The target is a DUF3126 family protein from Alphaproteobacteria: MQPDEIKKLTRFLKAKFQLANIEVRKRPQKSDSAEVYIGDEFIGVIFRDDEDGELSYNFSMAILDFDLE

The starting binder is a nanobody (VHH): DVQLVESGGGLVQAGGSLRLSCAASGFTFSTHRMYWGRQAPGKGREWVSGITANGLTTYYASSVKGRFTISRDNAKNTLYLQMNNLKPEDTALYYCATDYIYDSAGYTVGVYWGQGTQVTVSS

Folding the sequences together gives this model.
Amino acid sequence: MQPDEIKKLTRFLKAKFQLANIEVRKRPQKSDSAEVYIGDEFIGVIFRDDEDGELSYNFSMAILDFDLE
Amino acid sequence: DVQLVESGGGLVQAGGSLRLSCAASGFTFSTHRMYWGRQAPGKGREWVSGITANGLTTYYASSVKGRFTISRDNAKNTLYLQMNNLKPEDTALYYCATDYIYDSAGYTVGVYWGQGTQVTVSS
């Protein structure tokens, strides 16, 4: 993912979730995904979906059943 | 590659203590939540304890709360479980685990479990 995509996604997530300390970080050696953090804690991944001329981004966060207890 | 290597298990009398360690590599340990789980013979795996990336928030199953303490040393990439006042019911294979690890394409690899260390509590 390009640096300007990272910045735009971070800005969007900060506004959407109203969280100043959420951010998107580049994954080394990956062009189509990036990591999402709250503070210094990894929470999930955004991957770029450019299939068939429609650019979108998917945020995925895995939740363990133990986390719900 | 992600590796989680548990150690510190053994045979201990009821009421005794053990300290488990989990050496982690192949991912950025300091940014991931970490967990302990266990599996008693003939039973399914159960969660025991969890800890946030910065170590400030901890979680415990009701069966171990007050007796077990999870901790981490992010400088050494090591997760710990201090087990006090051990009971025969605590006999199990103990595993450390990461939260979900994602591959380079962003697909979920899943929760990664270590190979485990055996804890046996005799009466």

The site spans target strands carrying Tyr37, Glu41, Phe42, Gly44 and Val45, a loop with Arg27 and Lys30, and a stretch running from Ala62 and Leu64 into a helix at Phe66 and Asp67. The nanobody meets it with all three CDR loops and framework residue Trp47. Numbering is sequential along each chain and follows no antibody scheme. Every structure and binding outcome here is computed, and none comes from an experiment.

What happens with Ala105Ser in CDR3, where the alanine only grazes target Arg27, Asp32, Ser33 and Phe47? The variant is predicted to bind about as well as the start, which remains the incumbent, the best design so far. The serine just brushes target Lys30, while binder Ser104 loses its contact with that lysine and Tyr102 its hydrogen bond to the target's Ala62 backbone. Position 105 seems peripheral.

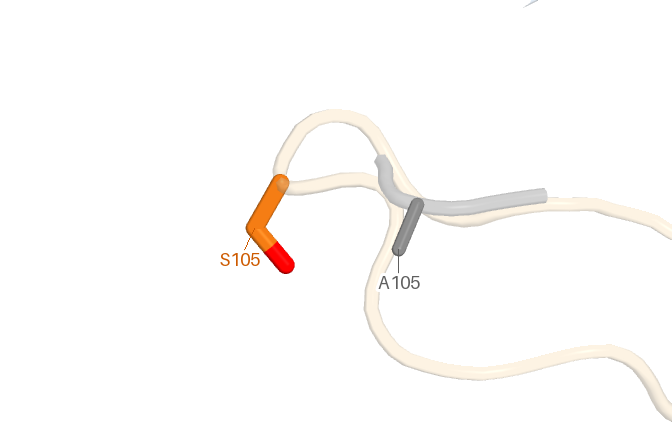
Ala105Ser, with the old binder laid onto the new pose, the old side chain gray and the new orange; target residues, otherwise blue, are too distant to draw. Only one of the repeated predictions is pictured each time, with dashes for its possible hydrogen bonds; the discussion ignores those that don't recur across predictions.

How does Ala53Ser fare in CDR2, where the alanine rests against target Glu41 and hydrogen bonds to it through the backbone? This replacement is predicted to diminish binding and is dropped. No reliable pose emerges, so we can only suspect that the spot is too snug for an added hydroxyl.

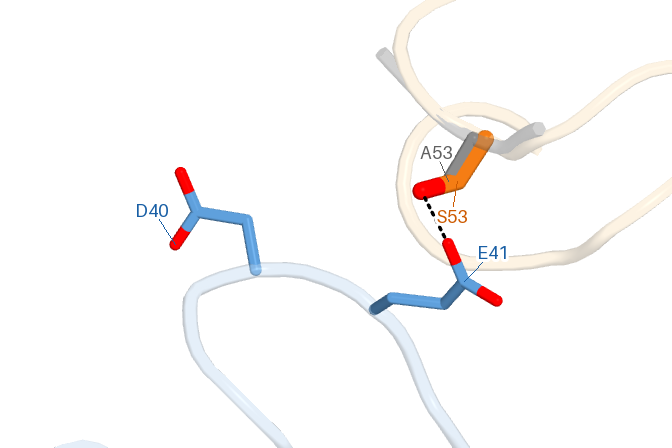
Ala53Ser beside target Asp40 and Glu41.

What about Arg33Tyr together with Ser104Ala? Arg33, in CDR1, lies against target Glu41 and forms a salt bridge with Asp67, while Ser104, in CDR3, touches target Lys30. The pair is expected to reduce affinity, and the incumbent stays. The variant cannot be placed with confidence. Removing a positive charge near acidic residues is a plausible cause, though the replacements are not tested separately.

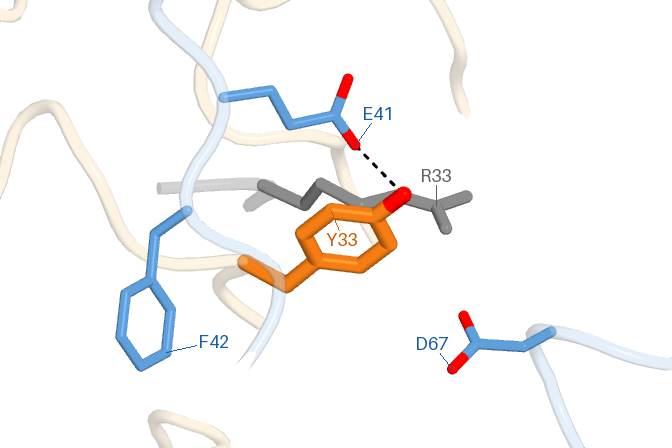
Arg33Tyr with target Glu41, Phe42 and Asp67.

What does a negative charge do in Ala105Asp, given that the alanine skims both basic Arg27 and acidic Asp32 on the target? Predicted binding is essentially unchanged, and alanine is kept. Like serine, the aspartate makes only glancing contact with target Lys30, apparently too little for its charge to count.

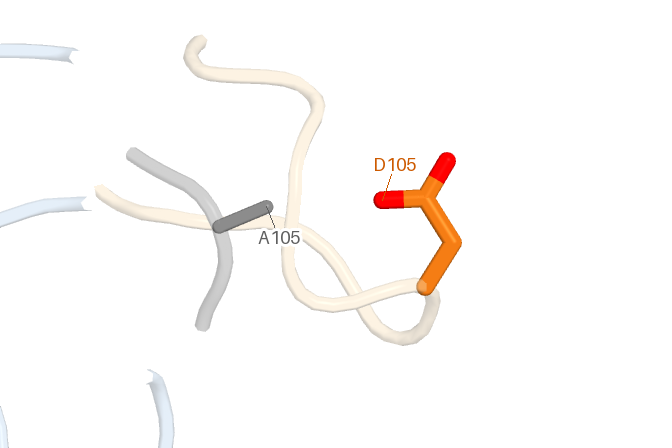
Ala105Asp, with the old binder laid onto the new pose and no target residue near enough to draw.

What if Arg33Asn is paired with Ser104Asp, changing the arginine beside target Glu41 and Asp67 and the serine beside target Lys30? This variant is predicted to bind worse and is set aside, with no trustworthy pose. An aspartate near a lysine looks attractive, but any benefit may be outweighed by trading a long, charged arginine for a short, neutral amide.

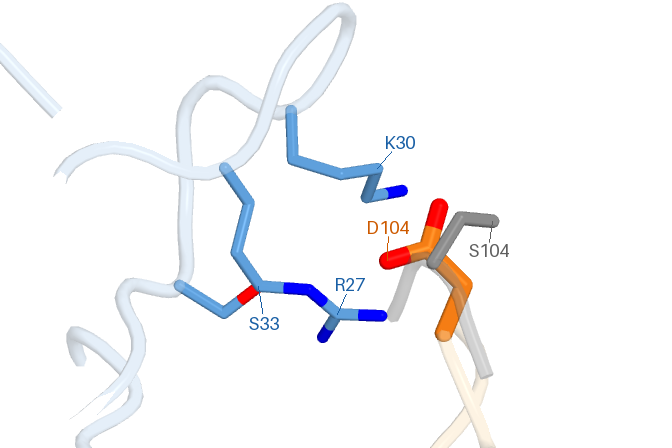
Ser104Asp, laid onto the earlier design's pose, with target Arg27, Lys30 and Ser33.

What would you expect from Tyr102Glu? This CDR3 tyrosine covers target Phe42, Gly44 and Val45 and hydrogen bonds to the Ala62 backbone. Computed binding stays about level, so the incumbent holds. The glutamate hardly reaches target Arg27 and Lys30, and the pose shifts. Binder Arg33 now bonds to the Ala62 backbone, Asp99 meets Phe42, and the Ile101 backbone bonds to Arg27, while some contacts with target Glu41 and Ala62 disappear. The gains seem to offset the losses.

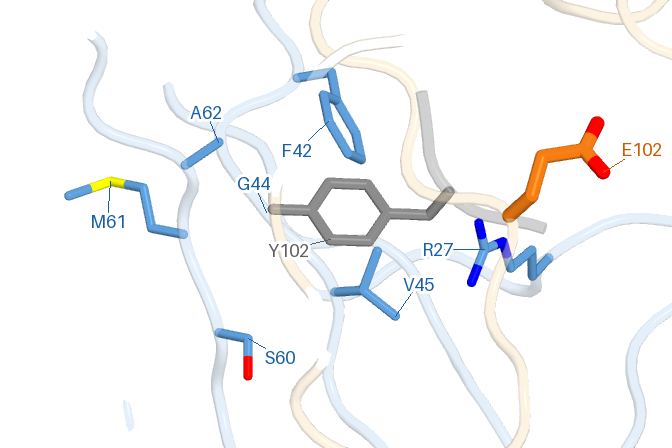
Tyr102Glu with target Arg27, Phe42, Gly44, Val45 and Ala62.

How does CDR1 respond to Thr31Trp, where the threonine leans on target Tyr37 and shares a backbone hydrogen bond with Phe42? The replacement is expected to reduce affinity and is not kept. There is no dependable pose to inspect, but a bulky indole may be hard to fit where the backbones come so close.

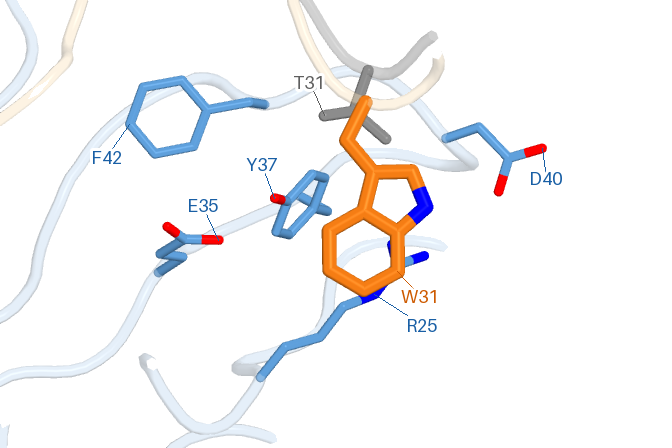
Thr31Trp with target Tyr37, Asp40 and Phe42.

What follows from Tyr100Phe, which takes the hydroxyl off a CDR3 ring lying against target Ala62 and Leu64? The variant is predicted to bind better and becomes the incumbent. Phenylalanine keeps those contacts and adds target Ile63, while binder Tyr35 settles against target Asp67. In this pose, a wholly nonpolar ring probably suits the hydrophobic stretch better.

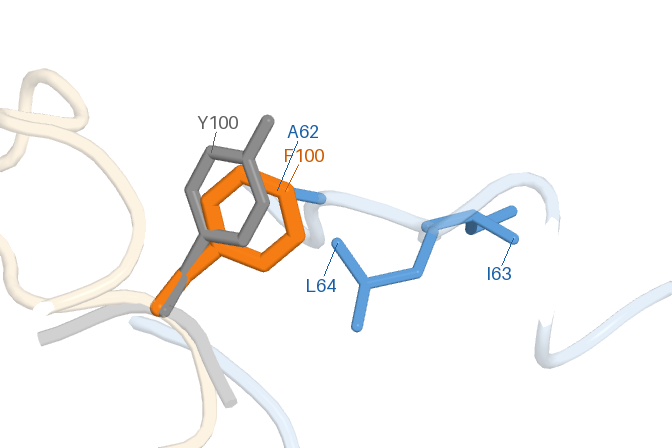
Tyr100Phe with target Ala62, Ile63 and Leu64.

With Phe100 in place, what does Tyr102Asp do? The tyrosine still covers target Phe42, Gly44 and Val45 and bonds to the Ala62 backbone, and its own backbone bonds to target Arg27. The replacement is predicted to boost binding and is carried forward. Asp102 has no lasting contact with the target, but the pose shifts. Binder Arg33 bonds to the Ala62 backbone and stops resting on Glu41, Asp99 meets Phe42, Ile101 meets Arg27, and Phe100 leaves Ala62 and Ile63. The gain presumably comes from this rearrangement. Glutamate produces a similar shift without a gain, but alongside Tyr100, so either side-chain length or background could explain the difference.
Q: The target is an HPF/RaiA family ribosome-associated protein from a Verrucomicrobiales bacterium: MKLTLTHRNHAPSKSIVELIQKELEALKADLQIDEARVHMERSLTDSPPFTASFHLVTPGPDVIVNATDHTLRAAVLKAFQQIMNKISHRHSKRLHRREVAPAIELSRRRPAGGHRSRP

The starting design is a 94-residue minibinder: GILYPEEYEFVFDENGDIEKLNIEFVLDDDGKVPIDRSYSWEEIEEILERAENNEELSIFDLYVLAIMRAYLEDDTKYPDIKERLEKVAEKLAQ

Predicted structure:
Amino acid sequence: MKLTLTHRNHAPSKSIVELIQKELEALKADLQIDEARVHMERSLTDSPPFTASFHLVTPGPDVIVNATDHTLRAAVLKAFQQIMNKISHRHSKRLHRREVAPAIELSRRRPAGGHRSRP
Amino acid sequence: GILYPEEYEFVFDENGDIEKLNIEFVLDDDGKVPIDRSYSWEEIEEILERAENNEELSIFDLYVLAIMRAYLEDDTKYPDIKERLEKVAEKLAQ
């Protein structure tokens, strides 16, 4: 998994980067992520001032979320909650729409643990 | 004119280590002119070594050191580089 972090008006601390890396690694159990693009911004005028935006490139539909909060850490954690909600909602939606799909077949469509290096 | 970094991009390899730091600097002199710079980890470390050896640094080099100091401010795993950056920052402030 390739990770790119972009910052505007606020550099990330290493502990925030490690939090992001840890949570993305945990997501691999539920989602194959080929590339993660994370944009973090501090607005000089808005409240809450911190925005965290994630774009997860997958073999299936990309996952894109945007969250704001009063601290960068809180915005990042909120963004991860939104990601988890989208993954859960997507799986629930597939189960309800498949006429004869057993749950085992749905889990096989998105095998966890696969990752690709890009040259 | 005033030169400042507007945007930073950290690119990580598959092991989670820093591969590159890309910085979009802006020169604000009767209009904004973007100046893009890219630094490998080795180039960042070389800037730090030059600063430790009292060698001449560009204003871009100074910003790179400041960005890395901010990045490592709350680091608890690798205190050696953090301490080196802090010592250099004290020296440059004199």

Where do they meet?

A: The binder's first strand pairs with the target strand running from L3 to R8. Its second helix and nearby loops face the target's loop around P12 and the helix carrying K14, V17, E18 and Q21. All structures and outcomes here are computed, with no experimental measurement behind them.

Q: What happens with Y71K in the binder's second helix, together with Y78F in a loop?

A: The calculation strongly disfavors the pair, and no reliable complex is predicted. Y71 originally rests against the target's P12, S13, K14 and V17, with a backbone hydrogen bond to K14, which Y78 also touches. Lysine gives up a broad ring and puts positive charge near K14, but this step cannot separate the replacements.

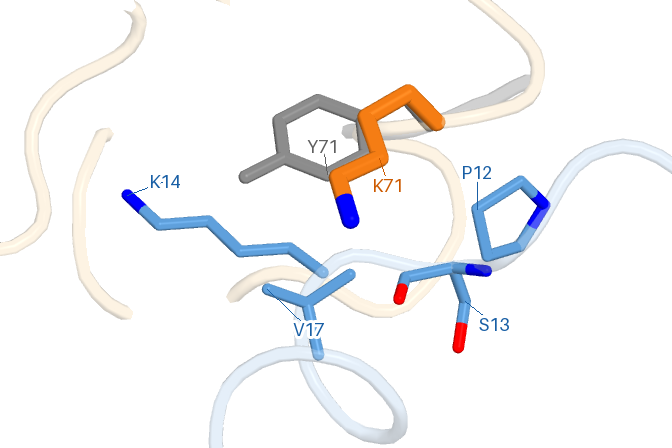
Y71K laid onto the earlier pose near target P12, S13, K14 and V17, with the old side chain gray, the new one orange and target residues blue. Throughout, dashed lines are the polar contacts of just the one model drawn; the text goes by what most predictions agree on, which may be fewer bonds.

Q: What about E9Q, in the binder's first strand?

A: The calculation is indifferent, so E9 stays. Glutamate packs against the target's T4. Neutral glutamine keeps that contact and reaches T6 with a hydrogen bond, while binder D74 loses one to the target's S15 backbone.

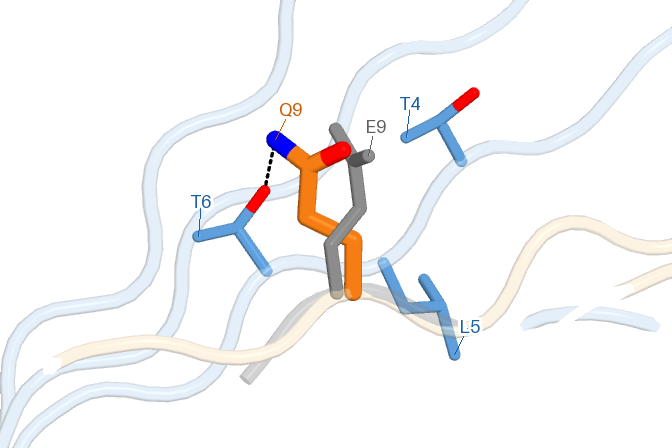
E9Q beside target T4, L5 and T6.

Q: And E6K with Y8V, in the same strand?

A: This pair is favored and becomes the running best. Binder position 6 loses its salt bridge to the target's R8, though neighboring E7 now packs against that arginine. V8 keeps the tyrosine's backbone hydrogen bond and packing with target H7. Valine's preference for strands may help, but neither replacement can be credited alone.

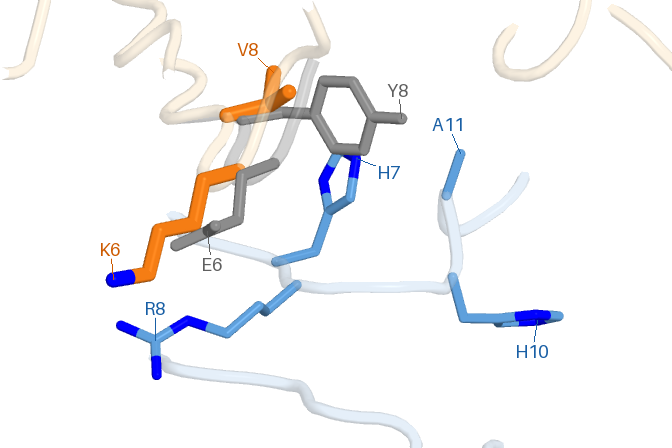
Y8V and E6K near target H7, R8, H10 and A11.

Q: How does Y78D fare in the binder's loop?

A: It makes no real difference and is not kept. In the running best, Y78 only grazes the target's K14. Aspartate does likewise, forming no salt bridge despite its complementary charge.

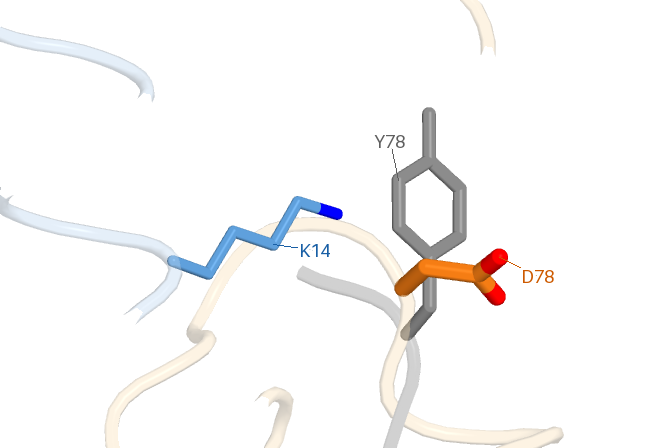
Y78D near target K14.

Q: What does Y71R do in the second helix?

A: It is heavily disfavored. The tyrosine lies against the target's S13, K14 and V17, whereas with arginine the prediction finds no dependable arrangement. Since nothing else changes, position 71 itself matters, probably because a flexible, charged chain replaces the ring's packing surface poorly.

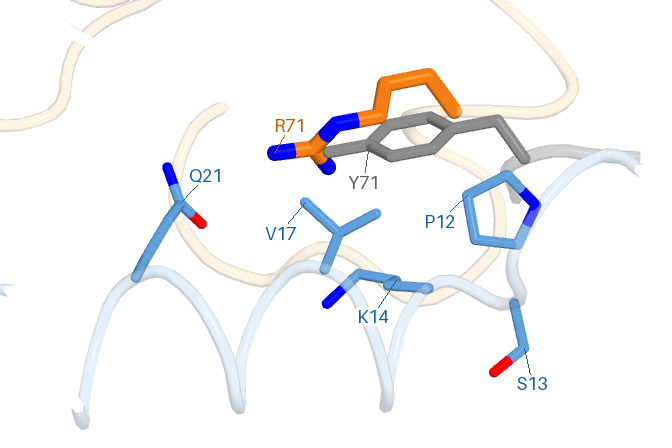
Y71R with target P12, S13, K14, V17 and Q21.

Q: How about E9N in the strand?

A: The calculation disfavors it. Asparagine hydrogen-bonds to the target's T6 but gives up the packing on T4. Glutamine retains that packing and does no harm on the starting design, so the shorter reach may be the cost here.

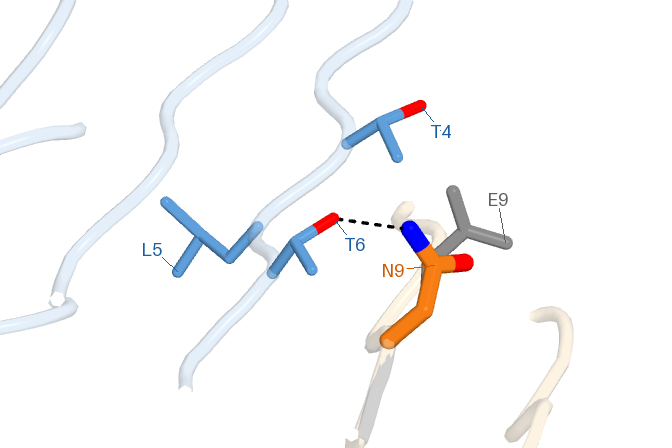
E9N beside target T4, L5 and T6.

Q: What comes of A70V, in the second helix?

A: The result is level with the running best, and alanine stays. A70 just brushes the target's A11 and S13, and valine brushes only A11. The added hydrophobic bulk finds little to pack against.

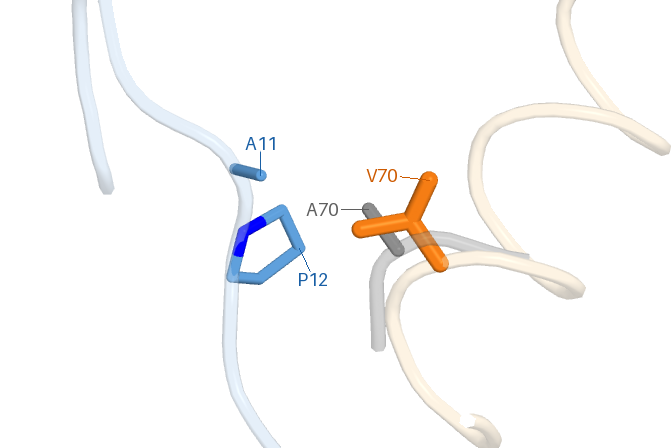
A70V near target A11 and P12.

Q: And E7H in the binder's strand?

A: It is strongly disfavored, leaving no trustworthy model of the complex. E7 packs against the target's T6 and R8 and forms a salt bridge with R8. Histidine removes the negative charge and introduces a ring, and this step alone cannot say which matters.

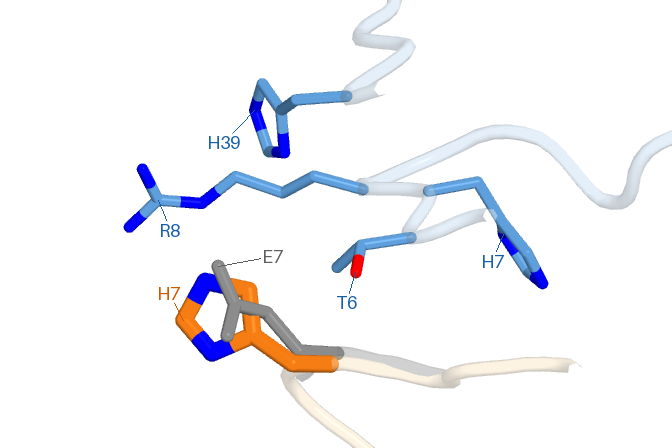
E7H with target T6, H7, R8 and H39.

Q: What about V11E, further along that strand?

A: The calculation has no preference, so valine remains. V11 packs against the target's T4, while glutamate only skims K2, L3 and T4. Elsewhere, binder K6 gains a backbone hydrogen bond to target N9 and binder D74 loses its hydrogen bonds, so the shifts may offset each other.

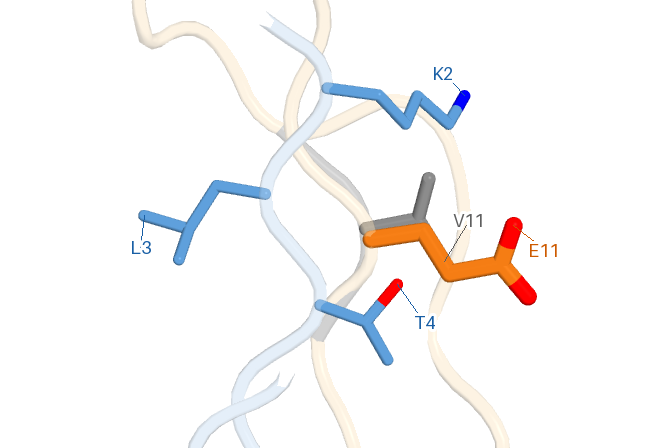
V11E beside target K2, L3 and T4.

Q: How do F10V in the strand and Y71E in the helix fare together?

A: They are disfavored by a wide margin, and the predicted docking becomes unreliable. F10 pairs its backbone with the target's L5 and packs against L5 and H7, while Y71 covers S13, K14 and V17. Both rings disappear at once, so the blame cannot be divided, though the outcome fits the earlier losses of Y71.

# What to work on
Reproduce word for word the material above, beginning with the line that contains "E9Q beside target T4, L5 and T6." and ending with the line that contains "A: This pair".

# Solution to the problem
E9Q beside target T4, L5 and T6.

Q: And E6K with Y8V, in the same strand?

A: This pair is favored and becomes the running best. Binder position 6 loses its salt bridge to the target's R8, though neighboring E7 now packs against that arginine. V8 keeps the tyrosine's backbone hydrogen bond and packing with target H7. Valine's preference for strands may help, but neither replacement can be credited alone.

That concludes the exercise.